Feel free to ask Heather questions in the comments section. She'll pop in during the day to answer them.

To learn more about Heather Webber, see Our Books at www.BookEnds-Inc.com.

4 comments:

kris said...

Heather!!! Good to see you, girl! I have two questions for you:
1. Did you choose to set your series in the gardening world becuae you're a gardener, or because you saw there was no series set there, or - why? I guess I'm asking what was the driving force behind the choice - interest, experience, or market considerations?
2. Will you be at National this year?

Heather Webber said...

Kris (squeal)! Good to see you, too!

1) I kept getting rejections for lack of hook. Very discouraging. I was watching HGTV and saw a show called Surprise Gardener. I revised the book so Nina was a landscape designer (instead of a former cop) and the rest is history. I had a black thumb when I started the series, but I'm much better now. All that research!

2) Not this year! Boo! But I do think I'm going to San Francisco. You?

Anonymous said...

Heather, I'm curious about how you juggle your writing with other responsibilities. As a mom, you already have a full-time job. Do you also have a job outside the home, or are you able to focus on your writing career? What sort of writing schedule do you keep?

Also, was there ever a time you felt like giving up?

Heather Webber said...

Juggling writing and family life is definitely hard. Thankfully, my kids are older now and are highly independent. Years ago, though, I made a commitment that family always came first. I worked my schedule around theirs. I still do.

I don't work outside the house. I write from the time my kids go to school until lunchtime. Afternoon is for promotion and errands and cleaning the house. That sort of thing. I rarely write on weekends.
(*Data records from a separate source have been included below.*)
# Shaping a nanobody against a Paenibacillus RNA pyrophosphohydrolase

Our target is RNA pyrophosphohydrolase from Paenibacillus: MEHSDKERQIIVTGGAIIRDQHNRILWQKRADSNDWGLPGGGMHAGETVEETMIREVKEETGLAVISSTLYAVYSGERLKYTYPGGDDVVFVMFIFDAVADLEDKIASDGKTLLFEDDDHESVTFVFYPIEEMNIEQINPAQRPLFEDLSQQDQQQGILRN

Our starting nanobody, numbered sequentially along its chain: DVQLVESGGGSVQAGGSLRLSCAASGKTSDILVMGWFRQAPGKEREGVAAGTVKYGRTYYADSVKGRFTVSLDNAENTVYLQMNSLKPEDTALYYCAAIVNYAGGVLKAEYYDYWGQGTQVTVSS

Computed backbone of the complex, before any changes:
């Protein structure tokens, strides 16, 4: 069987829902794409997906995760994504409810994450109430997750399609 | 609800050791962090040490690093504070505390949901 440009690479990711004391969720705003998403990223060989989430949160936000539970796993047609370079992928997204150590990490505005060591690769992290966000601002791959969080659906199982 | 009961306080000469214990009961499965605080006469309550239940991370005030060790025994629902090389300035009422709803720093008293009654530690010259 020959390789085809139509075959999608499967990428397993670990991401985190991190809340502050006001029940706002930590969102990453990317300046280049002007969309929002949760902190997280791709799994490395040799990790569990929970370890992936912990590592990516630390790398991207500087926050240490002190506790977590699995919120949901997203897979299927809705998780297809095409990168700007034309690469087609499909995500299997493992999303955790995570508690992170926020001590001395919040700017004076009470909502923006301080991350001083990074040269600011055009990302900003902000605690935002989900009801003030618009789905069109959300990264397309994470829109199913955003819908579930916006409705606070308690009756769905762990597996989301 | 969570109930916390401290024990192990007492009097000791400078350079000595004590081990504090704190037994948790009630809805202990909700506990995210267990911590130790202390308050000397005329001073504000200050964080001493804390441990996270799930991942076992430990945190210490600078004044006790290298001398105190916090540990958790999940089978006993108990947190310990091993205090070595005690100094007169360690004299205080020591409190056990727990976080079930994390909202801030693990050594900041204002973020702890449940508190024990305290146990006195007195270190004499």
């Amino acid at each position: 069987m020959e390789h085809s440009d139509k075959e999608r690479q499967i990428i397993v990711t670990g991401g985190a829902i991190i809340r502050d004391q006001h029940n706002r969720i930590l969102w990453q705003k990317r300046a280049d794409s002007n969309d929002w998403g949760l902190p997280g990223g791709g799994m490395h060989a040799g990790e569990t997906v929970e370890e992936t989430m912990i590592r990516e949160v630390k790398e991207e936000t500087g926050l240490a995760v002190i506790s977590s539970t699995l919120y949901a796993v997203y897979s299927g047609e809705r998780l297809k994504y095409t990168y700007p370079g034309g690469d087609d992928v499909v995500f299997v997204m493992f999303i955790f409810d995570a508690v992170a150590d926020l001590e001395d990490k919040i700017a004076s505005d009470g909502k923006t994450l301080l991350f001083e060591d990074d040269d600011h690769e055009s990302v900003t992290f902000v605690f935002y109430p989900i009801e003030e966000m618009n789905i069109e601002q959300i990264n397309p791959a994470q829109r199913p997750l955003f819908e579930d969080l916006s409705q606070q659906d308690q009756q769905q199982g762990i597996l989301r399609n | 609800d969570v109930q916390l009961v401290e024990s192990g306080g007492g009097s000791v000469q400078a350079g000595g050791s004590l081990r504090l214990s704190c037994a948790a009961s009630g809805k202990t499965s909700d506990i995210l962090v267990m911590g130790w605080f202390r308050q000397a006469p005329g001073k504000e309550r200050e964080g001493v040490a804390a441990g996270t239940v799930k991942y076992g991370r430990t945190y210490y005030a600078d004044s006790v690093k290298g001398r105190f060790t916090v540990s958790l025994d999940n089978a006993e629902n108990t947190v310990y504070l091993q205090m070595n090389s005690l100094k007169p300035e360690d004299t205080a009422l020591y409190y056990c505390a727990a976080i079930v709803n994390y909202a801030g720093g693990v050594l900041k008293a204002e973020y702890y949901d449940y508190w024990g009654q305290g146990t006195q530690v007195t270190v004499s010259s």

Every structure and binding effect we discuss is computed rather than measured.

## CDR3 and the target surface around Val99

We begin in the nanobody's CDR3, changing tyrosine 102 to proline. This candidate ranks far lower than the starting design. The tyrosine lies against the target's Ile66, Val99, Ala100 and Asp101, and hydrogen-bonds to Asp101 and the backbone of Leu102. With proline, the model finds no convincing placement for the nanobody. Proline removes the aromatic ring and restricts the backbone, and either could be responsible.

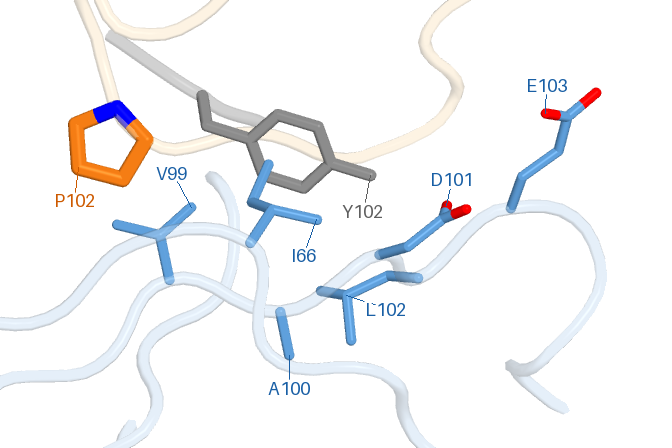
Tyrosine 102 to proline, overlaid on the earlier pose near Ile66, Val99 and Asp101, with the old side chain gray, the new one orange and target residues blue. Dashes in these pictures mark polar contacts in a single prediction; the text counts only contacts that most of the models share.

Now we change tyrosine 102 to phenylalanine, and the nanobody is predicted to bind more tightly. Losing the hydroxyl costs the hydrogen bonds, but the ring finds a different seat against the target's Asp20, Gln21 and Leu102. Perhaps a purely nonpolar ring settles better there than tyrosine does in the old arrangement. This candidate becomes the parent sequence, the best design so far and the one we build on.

Summer is a free-for-all around here.

After my first ten rejections or so I felt like giving up, that I couldn't write, that I wasn't cut out for this business. Then stubbornness set in. I was *determined* to get a book published. It meant going back to the basics, though. Grammar, punctuation, formatting an ms, all that good stuff. And I started writing short stories, ones that sold or won awards. That was really motivating.